Today City Market hosted a Halloween costume contest for dogs. We saw many dressed up mutts, including this spotted hula dancer.
Fans of the Food Network know Savannah as the home of Paula
Deen. When we passed by her restaurant, Lady & Sons, it was booked for lunch and dinner, as it is most days. Reservations are not accepted, so patrons line up at 9:30 a.m. each day in hopes of getting a seat sometime later in the day.
Savannah is also known for its City Hall topped with a 23-karat gold dome. A local philanthropist donated $200,000 to the city to transform the dome from green paint to shiny gold. In 1987 the job was complete, and the town's mayor declared the gilding "a jewel on top of this lovely place called Savannah."
Just down the cobblestone steps from City Hall is River Street, which is lined with shops, restaurants and nightspots. We enjoyed some tasty Mexican
fare for lunch, which was served by a waitress who was sporting a "Rock Chalk
Jayhawk" t-shirt. Very fun! (And, yes, I forgot to get a picture.)
The Savannah River Queen is a replica of a 19
th century stern wheel riverboat. Visitors can choose from a variety of cruises to experience Savannah from the river. Their "Murder Afloat" mystery cruise is just perfect for this town!
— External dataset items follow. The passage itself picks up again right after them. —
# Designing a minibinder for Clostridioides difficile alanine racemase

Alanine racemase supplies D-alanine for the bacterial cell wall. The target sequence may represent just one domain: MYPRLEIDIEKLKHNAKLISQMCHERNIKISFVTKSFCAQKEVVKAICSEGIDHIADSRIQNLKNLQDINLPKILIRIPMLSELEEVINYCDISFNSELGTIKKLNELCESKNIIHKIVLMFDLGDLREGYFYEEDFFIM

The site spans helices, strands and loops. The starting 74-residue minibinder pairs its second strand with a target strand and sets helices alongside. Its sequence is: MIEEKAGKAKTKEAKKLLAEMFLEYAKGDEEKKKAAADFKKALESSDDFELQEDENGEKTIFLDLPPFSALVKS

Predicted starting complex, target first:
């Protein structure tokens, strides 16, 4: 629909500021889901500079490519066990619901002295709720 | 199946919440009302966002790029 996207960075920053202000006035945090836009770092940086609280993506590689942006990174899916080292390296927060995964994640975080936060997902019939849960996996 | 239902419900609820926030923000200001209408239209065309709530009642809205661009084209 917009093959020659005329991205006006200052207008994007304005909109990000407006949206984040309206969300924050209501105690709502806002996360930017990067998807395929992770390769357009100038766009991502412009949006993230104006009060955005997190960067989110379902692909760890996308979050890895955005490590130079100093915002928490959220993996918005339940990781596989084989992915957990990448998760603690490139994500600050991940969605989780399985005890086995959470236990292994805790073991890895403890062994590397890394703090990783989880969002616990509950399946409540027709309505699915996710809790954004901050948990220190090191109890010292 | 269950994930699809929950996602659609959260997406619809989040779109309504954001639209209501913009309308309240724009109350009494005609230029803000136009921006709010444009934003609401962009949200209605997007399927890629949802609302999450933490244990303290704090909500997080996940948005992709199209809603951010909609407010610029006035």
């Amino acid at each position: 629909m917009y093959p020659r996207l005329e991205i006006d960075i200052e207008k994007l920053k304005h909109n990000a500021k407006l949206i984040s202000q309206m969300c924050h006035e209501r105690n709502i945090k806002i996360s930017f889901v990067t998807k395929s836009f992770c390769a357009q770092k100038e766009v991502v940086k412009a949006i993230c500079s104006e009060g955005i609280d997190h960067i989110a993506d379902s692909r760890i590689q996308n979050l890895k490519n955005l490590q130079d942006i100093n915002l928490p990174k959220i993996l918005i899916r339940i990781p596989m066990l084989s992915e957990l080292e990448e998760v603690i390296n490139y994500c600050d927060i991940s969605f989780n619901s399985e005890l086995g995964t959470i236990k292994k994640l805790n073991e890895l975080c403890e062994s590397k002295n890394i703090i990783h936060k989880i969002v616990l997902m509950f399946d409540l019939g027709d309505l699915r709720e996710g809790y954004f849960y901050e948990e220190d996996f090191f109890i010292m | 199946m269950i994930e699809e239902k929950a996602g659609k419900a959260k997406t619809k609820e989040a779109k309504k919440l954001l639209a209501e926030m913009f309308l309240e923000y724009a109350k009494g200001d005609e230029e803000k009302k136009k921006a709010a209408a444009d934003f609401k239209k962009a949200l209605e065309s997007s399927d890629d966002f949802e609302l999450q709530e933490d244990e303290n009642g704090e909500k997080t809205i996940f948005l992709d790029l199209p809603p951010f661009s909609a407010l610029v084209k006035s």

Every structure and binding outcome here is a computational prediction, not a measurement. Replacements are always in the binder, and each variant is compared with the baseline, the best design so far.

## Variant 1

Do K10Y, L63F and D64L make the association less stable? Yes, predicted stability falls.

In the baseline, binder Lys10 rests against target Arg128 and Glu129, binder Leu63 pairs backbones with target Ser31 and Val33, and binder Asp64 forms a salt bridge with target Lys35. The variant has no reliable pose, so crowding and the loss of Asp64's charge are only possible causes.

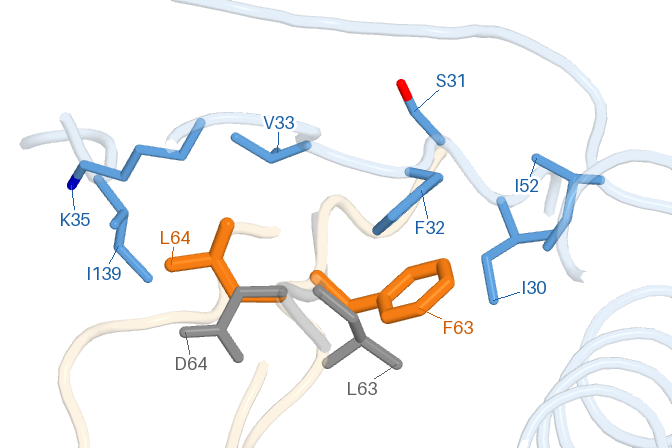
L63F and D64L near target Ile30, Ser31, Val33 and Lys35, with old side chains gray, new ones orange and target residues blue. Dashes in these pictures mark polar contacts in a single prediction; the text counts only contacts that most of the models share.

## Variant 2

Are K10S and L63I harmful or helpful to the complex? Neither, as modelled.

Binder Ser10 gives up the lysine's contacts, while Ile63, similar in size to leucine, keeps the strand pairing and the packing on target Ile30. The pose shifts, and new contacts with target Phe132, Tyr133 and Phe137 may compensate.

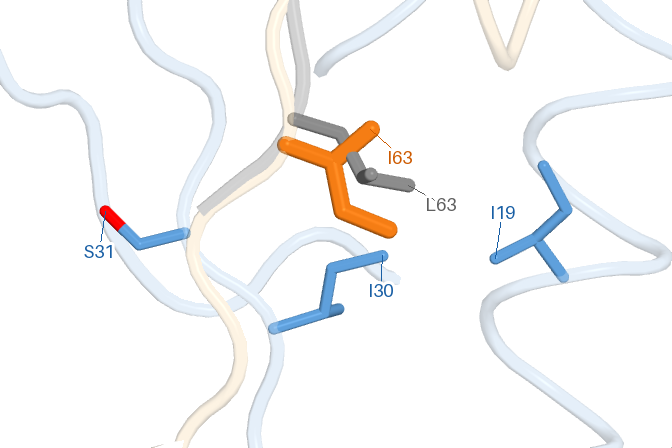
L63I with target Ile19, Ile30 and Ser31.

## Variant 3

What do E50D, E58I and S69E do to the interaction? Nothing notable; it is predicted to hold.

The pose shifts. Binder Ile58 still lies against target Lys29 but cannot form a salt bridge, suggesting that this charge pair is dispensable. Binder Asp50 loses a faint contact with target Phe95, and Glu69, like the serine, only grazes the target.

"Waving Girl" is a charming sculpture near the river's edge that commemorates Florence
Martus. According to Savannah lore, Miss Florence lived with her brother in a lighthouse on Savannah harbor between 1887 and 1931. During that time, she waved hello and goodbye to every passing ship in the harbor. Historians estimate she waved some 50,000 greetings. And for that, she gets a statue!
After we waved so long to downtown Savannah we headed to the outskirts of town to find quilt fabric. I missed Alabama and had yet to spot a quilt shop in South Carolina, so I decided to shop for three states in one! Clockwise from upper right are the fabrics of Georgia, Alabama and South Carolina. The clerk at Colonial Quilts asked if I was from out of town, and gifted me with an additional fat quarter from their "hospitality basket". Nice touch!